**RECORDS:**

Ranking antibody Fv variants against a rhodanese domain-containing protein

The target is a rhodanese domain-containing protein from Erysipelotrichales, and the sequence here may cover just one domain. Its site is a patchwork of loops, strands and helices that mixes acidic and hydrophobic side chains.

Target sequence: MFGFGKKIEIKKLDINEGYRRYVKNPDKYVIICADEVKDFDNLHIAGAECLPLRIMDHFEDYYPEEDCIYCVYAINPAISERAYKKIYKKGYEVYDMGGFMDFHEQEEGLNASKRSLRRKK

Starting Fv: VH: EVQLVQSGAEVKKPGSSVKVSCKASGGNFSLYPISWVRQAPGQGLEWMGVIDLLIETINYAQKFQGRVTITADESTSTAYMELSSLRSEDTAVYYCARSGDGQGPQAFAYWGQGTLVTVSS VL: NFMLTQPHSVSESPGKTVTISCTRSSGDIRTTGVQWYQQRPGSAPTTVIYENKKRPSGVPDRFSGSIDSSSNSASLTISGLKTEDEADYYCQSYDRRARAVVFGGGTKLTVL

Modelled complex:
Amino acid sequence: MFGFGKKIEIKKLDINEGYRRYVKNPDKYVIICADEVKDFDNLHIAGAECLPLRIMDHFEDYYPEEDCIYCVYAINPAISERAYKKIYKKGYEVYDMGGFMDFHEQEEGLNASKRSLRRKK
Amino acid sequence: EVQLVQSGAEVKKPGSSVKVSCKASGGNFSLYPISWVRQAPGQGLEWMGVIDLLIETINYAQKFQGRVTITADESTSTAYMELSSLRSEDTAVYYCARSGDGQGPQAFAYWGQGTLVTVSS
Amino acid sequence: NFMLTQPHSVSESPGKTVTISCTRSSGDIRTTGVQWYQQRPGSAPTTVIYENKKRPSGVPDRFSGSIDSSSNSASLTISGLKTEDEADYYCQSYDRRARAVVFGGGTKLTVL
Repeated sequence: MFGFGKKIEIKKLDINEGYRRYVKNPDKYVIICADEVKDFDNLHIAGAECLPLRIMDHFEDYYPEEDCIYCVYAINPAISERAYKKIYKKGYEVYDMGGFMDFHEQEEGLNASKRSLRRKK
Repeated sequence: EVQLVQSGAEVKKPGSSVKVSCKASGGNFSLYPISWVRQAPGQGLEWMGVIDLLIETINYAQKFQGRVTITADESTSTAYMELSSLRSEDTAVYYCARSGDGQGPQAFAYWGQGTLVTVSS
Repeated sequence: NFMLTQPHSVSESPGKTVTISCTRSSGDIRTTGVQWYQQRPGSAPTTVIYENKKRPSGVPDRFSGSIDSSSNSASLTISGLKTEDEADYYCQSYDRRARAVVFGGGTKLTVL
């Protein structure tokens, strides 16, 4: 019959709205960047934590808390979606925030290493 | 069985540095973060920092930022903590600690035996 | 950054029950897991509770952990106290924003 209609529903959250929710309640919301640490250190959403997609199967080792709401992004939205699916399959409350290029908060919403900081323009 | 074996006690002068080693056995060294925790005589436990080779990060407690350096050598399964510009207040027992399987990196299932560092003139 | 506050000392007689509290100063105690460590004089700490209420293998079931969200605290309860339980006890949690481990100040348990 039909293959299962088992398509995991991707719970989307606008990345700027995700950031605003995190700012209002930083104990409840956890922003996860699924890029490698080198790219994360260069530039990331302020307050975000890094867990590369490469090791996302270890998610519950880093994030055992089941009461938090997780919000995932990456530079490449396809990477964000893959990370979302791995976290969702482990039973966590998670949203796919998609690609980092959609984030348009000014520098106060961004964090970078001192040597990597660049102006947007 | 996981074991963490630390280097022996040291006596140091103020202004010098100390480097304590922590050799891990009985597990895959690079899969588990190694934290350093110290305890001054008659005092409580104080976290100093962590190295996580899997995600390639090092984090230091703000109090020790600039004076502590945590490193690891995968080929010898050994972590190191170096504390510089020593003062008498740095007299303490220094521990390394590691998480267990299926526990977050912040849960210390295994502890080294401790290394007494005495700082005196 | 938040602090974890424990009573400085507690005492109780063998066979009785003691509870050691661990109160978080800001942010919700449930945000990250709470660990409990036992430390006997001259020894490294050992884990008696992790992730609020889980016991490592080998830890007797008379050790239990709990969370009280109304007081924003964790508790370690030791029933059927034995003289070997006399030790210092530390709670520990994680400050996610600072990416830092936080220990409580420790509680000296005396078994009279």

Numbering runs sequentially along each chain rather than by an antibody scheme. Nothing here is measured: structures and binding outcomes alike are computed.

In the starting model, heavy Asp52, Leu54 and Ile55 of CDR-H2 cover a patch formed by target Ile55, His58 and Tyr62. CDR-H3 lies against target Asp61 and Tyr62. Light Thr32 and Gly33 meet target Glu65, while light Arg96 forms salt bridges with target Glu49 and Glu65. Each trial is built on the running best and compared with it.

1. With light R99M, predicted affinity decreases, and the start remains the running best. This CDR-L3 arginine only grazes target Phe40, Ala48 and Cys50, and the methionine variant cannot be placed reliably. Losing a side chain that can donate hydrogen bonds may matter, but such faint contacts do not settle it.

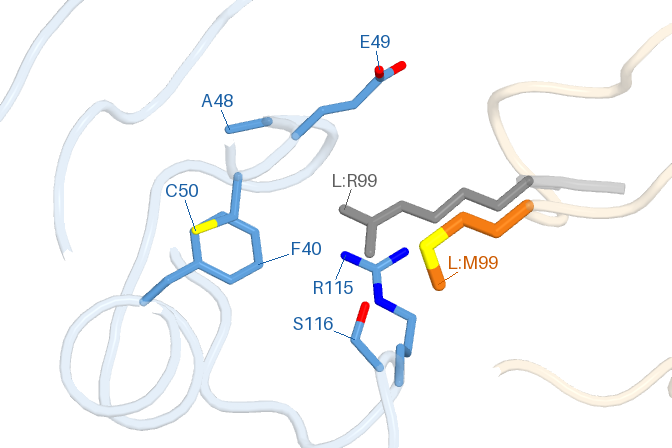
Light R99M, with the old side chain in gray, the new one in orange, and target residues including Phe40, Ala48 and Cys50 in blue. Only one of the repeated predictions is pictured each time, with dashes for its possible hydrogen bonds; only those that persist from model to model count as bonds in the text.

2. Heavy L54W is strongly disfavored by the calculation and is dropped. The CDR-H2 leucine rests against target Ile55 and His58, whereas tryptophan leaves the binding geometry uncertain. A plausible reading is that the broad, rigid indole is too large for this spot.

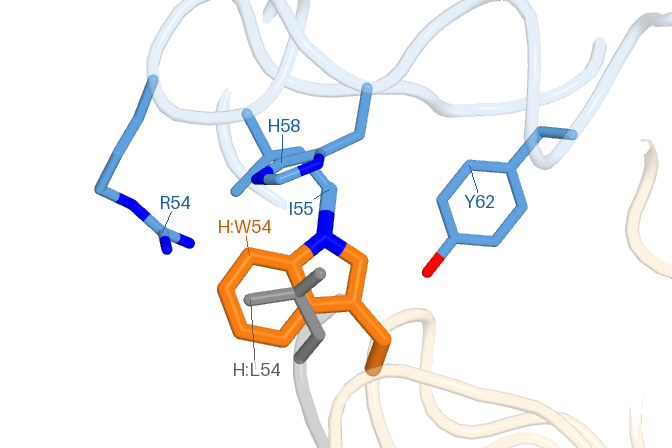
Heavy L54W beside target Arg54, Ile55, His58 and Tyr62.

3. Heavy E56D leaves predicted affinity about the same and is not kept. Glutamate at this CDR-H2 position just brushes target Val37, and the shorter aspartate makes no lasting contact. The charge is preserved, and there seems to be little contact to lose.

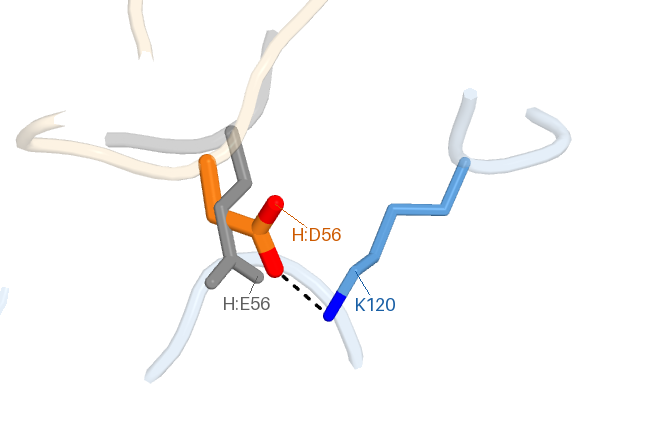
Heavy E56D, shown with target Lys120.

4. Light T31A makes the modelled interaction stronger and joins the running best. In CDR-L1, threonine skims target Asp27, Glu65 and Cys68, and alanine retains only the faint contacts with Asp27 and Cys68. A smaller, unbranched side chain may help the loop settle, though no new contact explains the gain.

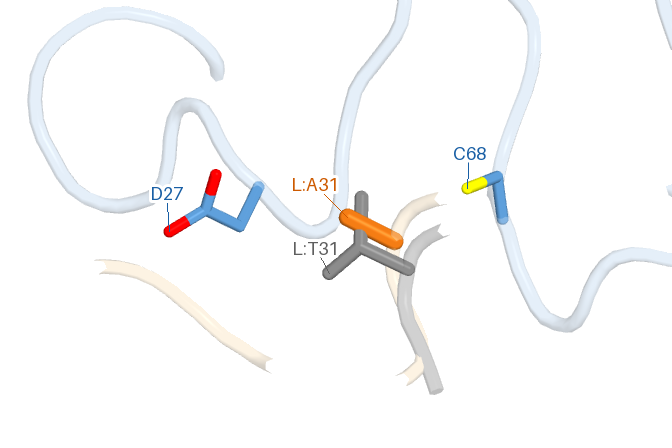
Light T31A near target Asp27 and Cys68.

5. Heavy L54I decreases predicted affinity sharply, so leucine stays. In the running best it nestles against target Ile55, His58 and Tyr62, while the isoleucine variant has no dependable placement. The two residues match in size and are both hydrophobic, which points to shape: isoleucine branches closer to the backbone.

**ABOUT THIS EXERCISE:**
What you output should match the records line for line, minus the pictures.

**WRITTEN SOLUTION:**
Ranking antibody Fv variants against a rhodanese domain-containing protein

The target is a rhodanese domain-containing protein from Erysipelotrichales, and the sequence here may cover just one domain. Its site is a patchwork of loops, strands and helices that mixes acidic and hydrophobic side chains.

Target sequence: MFGFGKKIEIKKLDINEGYRRYVKNPDKYVIICADEVKDFDNLHIAGAECLPLRIMDHFEDYYPEEDCIYCVYAINPAISERAYKKIYKKGYEVYDMGGFMDFHEQEEGLNASKRSLRRKK

Starting Fv: VH: EVQLVQSGAEVKKPGSSVKVSCKASGGNFSLYPISWVRQAPGQGLEWMGVIDLLIETINYAQKFQGRVTITADESTSTAYMELSSLRSEDTAVYYCARSGDGQGPQAFAYWGQGTLVTVSS VL: NFMLTQPHSVSESPGKTVTISCTRSSGDIRTTGVQWYQQRPGSAPTTVIYENKKRPSGVPDRFSGSIDSSSNSASLTISGLKTEDEADYYCQSYDRRARAVVFGGGTKLTVL

Modelled complex:
Amino acid sequence: MFGFGKKIEIKKLDINEGYRRYVKNPDKYVIICADEVKDFDNLHIAGAECLPLRIMDHFEDYYPEEDCIYCVYAINPAISERAYKKIYKKGYEVYDMGGFMDFHEQEEGLNASKRSLRRKK
Amino acid sequence: EVQLVQSGAEVKKPGSSVKVSCKASGGNFSLYPISWVRQAPGQGLEWMGVIDLLIETINYAQKFQGRVTITADESTSTAYMELSSLRSEDTAVYYCARSGDGQGPQAFAYWGQGTLVTVSS
Amino acid sequence: NFMLTQPHSVSESPGKTVTISCTRSSGDIRTTGVQWYQQRPGSAPTTVIYENKKRPSGVPDRFSGSIDSSSNSASLTISGLKTEDEADYYCQSYDRRARAVVFGGGTKLTVL
Repeated sequence: MFGFGKKIEIKKLDINEGYRRYVKNPDKYVIICADEVKDFDNLHIAGAECLPLRIMDHFEDYYPEEDCIYCVYAINPAISERAYKKIYKKGYEVYDMGGFMDFHEQEEGLNASKRSLRRKK
Repeated sequence: EVQLVQSGAEVKKPGSSVKVSCKASGGNFSLYPISWVRQAPGQGLEWMGVIDLLIETINYAQKFQGRVTITADESTSTAYMELSSLRSEDTAVYYCARSGDGQGPQAFAYWGQGTLVTVSS
Repeated sequence: NFMLTQPHSVSESPGKTVTISCTRSSGDIRTTGVQWYQQRPGSAPTTVIYENKKRPSGVPDRFSGSIDSSSNSASLTISGLKTEDEADYYCQSYDRRARAVVFGGGTKLTVL
């Protein structure tokens, strides 16, 4: 019959709205960047934590808390979606925030290493 | 069985540095973060920092930022903590600690035996 | 950054029950897991509770952990106290924003 209609529903959250929710309640919301640490250190959403997609199967080792709401992004939205699916399959409350290029908060919403900081323009 | 074996006690002068080693056995060294925790005589436990080779990060407690350096050598399964510009207040027992399987990196299932560092003139 | 506050000392007689509290100063105690460590004089700490209420293998079931969200605290309860339980006890949690481990100040348990 039909293959299962088992398509995991991707719970989307606008990345700027995700950031605003995190700012209002930083104990409840956890922003996860699924890029490698080198790219994360260069530039990331302020307050975000890094867990590369490469090791996302270890998610519950880093994030055992089941009461938090997780919000995932990456530079490449396809990477964000893959990370979302791995976290969702482990039973966590998670949203796919998609690609980092959609984030348009000014520098106060961004964090970078001192040597990597660049102006947007 | 996981074991963490630390280097022996040291006596140091103020202004010098100390480097304590922590050799891990009985597990895959690079899969588990190694934290350093110290305890001054008659005092409580104080976290100093962590190295996580899997995600390639090092984090230091703000109090020790600039004076502590945590490193690891995968080929010898050994972590190191170096504390510089020593003062008498740095007299303490220094521990390394590691998480267990299926526990977050912040849960210390295994502890080294401790290394007494005495700082005196 | 938040602090974890424990009573400085507690005492109780063998066979009785003691509870050691661990109160978080800001942010919700449930945000990250709470660990409990036992430390006997001259020894490294050992884990008696992790992730609020889980016991490592080998830890007797008379050790239990709990969370009280109304007081924003964790508790370690030791029933059927034995003289070997006399030790210092530390709670520990994680400050996610600072990416830092936080220990409580420790509680000296005396078994009279």

Numbering runs sequentially along each chain rather than by an antibody scheme. Nothing here is measured: structures and binding outcomes alike are computed.

In the starting model, heavy Asp52, Leu54 and Ile55 of CDR-H2 cover a patch formed by target Ile55, His58 and Tyr62. CDR-H3 lies against target Asp61 and Tyr62. Light Thr32 and Gly33 meet target Glu65, while light Arg96 forms salt bridges with target Glu49 and Glu65. Each trial is built on the running best and compared with it.

1. With light R99M, predicted affinity decreases, and the start remains the running best. This CDR-L3 arginine only grazes target Phe40, Ala48 and Cys50, and the methionine variant cannot be placed reliably. Losing a side chain that can donate hydrogen bonds may matter, but such faint contacts do not settle it.

Light R99M, with the old side chain in gray, the new one in orange, and target residues including Phe40, Ala48 and Cys50 in blue. Only one of the repeated predictions is pictured each time, with dashes for its possible hydrogen bonds; only those that persist from model to model count as bonds in the text.

2. Heavy L54W is strongly disfavored by the calculation and is dropped. The CDR-H2 leucine rests against target Ile55 and His58, whereas tryptophan leaves the binding geometry uncertain. A plausible reading is that the broad, rigid indole is too large for this spot.

Heavy L54W beside target Arg54, Ile55, His58 and Tyr62.

3. Heavy E56D leaves predicted affinity about the same and is not kept. Glutamate at this CDR-H2 position just brushes target Val37, and the shorter aspartate makes no lasting contact. The charge is preserved, and there seems to be little contact to lose.

Heavy E56D, shown with target Lys120.

4. Light T31A makes the modelled interaction stronger and joins the running best. In CDR-L1, threonine skims target Asp27, Glu65 and Cys68, and alanine retains only the faint contacts with Asp27 and Cys68. A smaller, unbranched side chain may help the loop settle, though no new contact explains the gain.

Light T31A near target Asp27 and Cys68.

5. Heavy L54I decreases predicted affinity sharply, so leucine stays. In the running best it nestles against target Ile55, His58 and Tyr62, while the isoleucine variant has no dependable placement. The two residues match in size and are both hydrophobic, which points to shape: isoleucine branches closer to the backbone.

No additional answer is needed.